INFORMATION SUPPLIED –

****************

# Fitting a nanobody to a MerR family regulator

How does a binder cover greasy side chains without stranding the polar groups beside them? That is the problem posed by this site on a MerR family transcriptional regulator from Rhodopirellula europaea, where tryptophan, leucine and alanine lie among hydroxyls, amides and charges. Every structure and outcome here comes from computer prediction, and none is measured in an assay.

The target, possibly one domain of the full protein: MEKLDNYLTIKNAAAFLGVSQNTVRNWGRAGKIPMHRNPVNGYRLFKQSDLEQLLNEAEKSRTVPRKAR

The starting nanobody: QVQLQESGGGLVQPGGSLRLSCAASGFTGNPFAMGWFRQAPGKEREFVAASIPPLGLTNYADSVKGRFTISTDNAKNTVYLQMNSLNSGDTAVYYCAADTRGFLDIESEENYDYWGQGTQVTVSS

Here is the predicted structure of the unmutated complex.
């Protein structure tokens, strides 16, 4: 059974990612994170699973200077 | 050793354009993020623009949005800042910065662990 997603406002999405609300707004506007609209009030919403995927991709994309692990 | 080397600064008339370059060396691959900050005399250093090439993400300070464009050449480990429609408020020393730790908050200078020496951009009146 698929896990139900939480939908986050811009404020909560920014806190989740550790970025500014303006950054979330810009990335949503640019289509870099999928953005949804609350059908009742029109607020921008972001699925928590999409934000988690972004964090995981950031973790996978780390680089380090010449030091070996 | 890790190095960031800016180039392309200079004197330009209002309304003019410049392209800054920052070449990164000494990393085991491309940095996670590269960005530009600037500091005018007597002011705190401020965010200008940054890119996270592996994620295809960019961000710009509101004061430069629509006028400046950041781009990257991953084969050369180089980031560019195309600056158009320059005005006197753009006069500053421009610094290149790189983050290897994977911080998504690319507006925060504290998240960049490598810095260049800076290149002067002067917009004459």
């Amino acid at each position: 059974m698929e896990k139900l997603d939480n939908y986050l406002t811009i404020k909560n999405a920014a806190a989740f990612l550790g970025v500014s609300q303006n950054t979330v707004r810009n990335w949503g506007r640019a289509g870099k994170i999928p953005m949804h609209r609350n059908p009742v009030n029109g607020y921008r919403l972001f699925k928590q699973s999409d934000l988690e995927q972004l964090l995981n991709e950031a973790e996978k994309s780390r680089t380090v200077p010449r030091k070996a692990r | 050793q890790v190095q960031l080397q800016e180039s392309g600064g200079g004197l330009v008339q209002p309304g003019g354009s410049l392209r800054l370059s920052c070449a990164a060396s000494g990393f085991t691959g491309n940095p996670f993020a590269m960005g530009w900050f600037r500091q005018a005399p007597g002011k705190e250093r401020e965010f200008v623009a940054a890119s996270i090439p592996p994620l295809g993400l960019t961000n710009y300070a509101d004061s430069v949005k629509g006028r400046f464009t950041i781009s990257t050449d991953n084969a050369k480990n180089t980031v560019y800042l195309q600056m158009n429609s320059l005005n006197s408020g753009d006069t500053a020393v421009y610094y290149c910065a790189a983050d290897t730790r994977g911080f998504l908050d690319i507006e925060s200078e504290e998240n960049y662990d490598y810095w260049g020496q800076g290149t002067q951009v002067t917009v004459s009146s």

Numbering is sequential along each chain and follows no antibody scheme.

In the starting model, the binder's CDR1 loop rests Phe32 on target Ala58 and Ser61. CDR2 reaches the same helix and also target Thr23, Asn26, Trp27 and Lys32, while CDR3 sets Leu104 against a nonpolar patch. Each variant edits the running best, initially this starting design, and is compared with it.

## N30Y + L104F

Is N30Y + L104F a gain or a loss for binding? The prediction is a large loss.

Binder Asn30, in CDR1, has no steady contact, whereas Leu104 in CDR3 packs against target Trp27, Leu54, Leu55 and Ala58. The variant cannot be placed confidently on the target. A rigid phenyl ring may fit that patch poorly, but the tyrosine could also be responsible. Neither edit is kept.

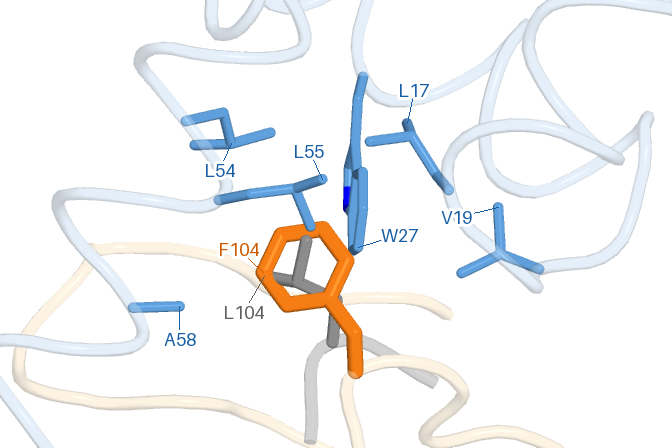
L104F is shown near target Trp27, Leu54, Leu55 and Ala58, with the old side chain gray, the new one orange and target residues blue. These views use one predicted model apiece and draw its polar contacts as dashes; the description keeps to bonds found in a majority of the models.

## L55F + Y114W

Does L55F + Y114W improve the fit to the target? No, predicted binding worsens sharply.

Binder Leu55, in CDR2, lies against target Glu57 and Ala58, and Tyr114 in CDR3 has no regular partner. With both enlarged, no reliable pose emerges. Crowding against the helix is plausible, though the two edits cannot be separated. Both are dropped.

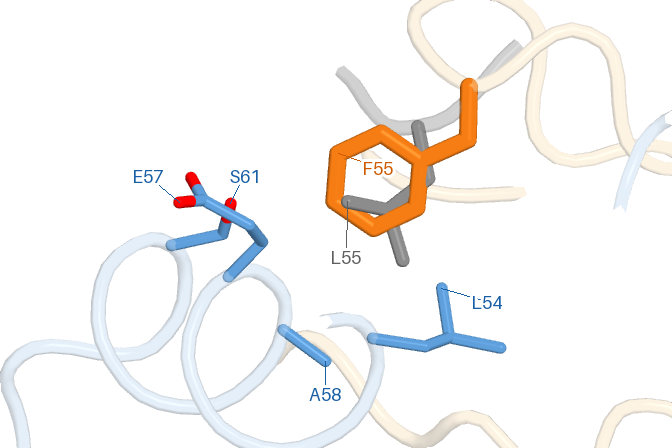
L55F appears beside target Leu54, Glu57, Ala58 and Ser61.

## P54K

****************

Where a line above holds the word "binding", copy it.

Is N30Y + L104F a gain or a loss for binding? The prediction is a large loss.
Does L55F + Y114W improve the fit to the target? No, predicted binding worsens sharply.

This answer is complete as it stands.